[Records from a collection]
- - - - -
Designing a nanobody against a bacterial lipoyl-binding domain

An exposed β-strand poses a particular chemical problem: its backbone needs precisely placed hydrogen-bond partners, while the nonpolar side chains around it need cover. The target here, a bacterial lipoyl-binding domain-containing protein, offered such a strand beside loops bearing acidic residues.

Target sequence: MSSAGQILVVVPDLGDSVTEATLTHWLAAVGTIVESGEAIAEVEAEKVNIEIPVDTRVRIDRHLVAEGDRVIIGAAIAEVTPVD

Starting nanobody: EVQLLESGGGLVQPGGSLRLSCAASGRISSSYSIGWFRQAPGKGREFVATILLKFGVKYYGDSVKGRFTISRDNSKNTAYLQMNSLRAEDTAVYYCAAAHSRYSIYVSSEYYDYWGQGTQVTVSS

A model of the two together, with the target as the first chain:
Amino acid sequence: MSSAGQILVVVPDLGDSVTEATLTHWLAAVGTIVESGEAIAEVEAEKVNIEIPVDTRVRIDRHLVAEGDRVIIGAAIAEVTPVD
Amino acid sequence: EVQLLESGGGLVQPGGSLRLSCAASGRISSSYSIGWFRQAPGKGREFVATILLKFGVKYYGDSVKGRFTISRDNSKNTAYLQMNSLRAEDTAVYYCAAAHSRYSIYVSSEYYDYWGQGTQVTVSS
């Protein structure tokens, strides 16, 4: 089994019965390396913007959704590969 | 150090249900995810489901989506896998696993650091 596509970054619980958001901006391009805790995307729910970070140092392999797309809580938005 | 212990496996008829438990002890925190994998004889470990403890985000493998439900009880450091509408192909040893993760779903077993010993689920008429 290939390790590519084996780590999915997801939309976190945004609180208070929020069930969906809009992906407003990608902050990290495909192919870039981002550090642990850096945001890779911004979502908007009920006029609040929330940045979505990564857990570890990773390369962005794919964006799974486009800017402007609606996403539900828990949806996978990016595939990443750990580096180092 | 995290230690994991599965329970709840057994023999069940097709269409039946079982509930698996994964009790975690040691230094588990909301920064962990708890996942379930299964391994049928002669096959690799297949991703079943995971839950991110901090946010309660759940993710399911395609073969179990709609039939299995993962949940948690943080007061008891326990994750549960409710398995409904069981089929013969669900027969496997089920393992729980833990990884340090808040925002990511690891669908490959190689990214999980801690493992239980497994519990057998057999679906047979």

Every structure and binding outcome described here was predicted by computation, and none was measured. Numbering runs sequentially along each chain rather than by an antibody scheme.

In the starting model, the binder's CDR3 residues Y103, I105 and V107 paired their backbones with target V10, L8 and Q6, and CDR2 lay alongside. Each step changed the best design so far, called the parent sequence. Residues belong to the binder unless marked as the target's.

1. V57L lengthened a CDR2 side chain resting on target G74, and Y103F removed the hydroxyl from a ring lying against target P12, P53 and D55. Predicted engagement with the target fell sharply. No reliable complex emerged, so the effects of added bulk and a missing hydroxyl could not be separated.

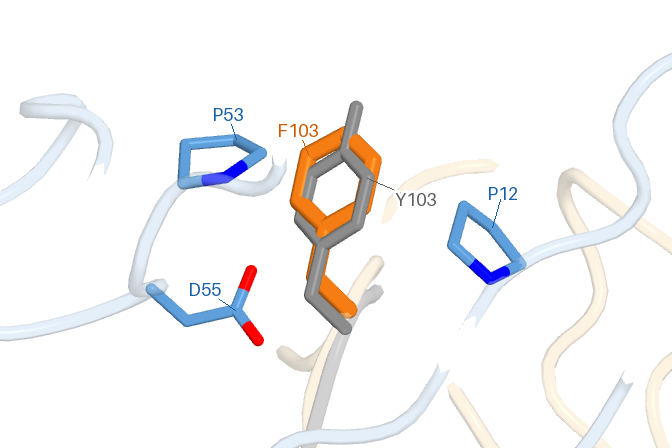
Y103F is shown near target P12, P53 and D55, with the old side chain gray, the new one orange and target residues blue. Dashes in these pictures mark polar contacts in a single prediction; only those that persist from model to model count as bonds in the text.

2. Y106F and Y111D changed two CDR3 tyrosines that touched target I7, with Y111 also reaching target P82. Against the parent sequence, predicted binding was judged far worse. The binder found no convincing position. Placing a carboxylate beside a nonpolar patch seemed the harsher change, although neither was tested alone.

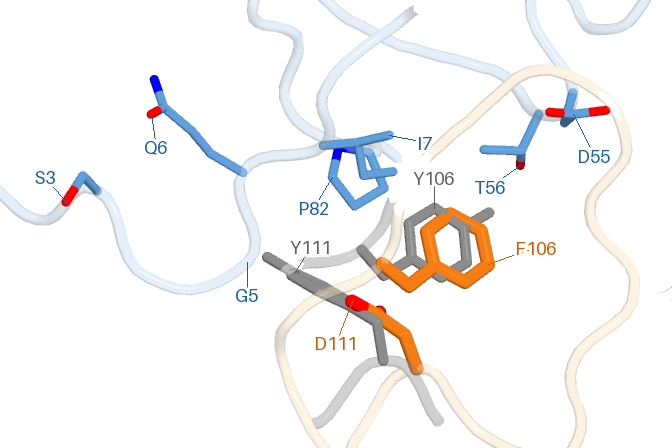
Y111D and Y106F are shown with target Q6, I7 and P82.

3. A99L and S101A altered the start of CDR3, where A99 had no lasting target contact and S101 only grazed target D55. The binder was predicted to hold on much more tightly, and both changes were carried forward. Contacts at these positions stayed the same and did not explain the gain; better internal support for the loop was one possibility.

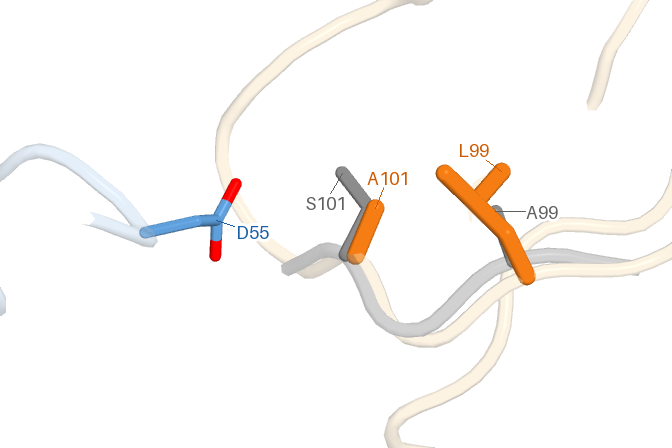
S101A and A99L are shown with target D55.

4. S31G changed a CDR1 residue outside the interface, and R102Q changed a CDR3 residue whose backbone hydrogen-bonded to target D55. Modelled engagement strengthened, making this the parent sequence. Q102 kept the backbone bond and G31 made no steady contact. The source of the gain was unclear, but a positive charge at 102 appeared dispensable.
- - - - -
__About this task__.
In the entries above, some lines hold the string "shown". Copy each of them.

__Exercise solution__.
Y103F is shown near target P12, P53 and D55, with the old side chain gray, the new one orange and target residues blue. Dashes in these pictures mark polar contacts in a single prediction; only those that persist from model to model count as bonds in the text.
Y111D and Y106F are shown with target Q6, I7 and P82.
S101A and A99L are shown with target D55.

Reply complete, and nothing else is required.